Solvothermal Syntheses and Characterizations of Four Quaternary Copper Sulfides BaCu3MS4 (M = In, Ga) and BaCu2MS4 (M = Sn, Ge)

Hydro­(solvo)­thermal syntheses of quaternary copper sulfides containing alkaline earth metal ions remain a great challenge because of the low solubility of Cu–S compounds. Herein, a new facile solvothermal method was developed, and four quaternary copper sulfides, i.e., BaCu3InS4 (1), BaCu3GaS4 (2), BaCu2SnS4 (3), and BaCu2GeS4 (4), were prepared using excess sulfur as a mineralizer. Compound 1 possesses a novel three-dimensional (3D) anionic [Cu3InS4]2– framework constructed by an 8-membered ring of [Cu4S4] and [Cu2In2S4] alternatively. Compound 2 features a unique 3D anionic [Cu3GaS4]2– framework composed of [Cu3GaS10] n 14n– anionic chains and 8-membered rings, in which [Cu4S4] and [Cu2Ga2S4] reside alternatively.
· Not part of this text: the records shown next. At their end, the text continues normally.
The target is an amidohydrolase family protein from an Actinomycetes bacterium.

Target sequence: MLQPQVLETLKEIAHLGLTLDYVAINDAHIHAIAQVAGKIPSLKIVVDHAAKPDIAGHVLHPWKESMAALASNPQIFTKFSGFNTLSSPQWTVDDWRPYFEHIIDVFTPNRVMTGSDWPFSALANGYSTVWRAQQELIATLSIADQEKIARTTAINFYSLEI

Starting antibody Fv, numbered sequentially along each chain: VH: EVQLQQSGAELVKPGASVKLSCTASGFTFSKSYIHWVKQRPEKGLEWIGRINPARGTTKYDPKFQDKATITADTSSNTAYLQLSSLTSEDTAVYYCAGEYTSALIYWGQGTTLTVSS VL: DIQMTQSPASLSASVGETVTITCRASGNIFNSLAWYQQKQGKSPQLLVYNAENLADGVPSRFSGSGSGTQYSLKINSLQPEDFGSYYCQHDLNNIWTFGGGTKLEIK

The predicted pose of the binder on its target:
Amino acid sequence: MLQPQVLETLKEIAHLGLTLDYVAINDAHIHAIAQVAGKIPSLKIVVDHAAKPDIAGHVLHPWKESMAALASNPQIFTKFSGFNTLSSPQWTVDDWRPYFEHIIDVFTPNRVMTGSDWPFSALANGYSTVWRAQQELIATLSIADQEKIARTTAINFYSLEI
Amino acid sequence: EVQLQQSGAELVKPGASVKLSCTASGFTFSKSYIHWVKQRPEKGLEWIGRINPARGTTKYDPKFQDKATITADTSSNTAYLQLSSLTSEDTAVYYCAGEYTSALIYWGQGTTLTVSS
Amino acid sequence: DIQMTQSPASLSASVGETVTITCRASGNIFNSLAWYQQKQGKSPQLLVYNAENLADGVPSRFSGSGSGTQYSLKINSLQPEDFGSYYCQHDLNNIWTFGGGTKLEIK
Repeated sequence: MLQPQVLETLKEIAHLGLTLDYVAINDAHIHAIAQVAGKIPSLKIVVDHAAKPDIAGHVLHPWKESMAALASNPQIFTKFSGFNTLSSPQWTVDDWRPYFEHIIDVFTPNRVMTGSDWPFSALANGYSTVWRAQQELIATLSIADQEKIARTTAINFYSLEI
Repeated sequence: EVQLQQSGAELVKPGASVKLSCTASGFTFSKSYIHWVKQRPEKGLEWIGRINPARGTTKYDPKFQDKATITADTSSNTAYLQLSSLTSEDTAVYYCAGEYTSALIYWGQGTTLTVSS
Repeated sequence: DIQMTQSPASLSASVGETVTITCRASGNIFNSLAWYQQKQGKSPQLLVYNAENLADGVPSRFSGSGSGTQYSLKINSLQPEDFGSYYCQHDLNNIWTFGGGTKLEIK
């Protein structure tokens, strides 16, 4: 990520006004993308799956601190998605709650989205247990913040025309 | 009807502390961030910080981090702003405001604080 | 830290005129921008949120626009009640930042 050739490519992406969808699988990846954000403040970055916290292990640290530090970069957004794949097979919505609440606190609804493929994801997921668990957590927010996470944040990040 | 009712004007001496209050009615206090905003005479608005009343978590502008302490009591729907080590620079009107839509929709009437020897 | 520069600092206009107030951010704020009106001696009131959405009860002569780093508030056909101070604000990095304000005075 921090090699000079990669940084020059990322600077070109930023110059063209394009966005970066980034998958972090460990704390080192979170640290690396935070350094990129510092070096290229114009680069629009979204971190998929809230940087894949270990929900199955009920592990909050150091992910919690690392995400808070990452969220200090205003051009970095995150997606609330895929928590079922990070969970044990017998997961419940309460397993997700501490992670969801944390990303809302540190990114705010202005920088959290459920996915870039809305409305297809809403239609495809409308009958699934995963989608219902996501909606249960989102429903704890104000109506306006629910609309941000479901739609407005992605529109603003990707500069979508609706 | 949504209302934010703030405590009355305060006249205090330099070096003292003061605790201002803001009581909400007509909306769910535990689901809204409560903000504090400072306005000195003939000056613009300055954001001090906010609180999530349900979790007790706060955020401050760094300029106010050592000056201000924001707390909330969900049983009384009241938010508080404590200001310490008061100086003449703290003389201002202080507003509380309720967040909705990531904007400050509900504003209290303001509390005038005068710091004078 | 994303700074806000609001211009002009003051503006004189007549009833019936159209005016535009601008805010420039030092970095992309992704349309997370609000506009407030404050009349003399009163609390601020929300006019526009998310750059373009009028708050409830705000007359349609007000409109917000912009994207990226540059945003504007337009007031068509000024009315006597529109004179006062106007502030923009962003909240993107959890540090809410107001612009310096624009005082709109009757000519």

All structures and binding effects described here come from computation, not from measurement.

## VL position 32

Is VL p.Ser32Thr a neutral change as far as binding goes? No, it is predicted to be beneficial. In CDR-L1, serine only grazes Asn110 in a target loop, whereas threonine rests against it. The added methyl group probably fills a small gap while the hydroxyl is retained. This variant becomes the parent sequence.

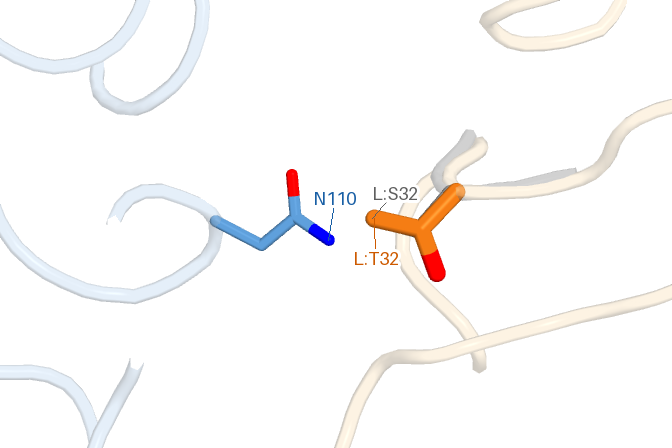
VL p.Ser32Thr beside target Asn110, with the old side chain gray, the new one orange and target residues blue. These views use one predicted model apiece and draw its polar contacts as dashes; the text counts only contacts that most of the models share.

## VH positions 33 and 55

Compounds 3 and 4 feature 3D anionic [Cu2MS4]2– (M = Sn, Ge) frameworks composed of CuS4 and MS4 tetrahedra with Ba2+ located in the channels. It is worth noting that different 3D Cu–S frameworks exist in the title crystal structures, in which main group ions are incorporated. This paper provides a new synthetic strategy for new quaternary sulfides.